(PROVIDED ENTRIES)
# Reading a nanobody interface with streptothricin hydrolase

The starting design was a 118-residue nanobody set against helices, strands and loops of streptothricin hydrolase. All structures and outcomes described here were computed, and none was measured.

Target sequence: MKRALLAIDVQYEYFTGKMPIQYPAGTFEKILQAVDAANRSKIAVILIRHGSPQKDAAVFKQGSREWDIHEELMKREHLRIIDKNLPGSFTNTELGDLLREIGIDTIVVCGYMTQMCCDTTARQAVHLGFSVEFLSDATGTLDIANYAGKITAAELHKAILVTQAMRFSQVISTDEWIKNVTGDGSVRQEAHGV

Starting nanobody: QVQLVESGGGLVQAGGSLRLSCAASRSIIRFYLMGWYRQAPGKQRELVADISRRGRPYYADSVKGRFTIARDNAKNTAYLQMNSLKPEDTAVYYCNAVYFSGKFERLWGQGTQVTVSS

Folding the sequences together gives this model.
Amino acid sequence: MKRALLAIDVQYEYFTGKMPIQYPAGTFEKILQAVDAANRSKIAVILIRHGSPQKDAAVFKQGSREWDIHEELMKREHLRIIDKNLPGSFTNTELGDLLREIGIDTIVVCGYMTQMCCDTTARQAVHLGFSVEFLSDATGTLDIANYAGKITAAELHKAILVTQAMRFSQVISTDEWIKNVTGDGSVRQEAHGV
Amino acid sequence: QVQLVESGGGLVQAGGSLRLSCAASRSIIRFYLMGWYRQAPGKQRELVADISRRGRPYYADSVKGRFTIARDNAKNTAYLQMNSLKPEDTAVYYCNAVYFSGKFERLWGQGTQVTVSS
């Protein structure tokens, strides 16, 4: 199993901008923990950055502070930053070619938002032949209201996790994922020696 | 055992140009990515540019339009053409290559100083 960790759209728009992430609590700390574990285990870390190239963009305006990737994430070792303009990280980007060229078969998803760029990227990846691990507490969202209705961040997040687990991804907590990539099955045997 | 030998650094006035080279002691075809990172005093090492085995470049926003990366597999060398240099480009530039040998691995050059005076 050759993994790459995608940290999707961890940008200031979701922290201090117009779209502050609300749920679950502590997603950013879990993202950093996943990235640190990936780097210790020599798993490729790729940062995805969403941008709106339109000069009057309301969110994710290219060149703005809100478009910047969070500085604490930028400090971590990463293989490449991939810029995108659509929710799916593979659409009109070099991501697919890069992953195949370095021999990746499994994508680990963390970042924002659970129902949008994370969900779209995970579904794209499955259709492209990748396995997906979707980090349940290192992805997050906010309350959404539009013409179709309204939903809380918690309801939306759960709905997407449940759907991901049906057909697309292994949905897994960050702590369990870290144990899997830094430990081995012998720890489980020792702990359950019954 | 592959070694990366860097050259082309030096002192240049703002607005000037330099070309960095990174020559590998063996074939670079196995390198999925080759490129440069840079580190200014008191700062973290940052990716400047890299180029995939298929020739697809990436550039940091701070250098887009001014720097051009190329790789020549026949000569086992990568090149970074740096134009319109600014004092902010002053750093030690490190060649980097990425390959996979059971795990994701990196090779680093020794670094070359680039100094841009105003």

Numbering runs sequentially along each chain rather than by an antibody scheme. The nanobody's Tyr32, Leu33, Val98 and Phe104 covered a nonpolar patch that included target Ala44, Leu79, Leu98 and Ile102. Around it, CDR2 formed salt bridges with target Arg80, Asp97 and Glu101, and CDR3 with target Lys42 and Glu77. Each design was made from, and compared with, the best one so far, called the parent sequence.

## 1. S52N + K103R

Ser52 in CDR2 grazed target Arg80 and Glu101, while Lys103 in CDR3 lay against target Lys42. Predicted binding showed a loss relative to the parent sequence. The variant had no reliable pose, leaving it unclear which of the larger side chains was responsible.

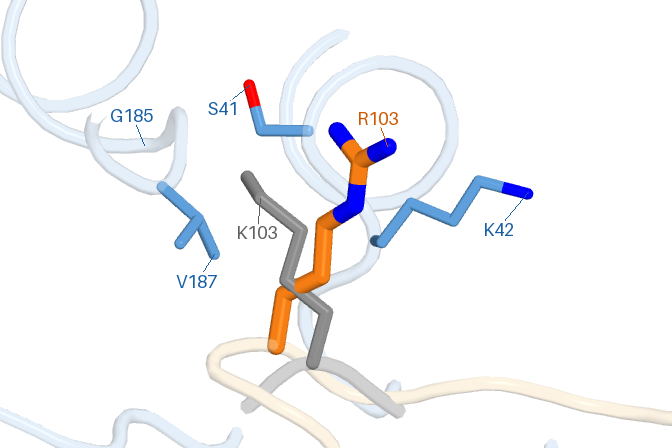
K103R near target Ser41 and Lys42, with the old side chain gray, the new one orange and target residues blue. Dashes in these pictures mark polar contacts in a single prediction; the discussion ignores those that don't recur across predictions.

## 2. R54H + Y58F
(End PROVIDED ENTRIES)
Look above and repeat, character for character, the lines from the first one to the line with "The starting design", counting both.

--- REPLY TO THE TASK ---
# Reading a nanobody interface with streptothricin hydrolase

The starting design was a 118-residue nanobody set against helices, strands and loops of streptothricin hydrolase. All structures and outcomes described here were computed, and none was measured.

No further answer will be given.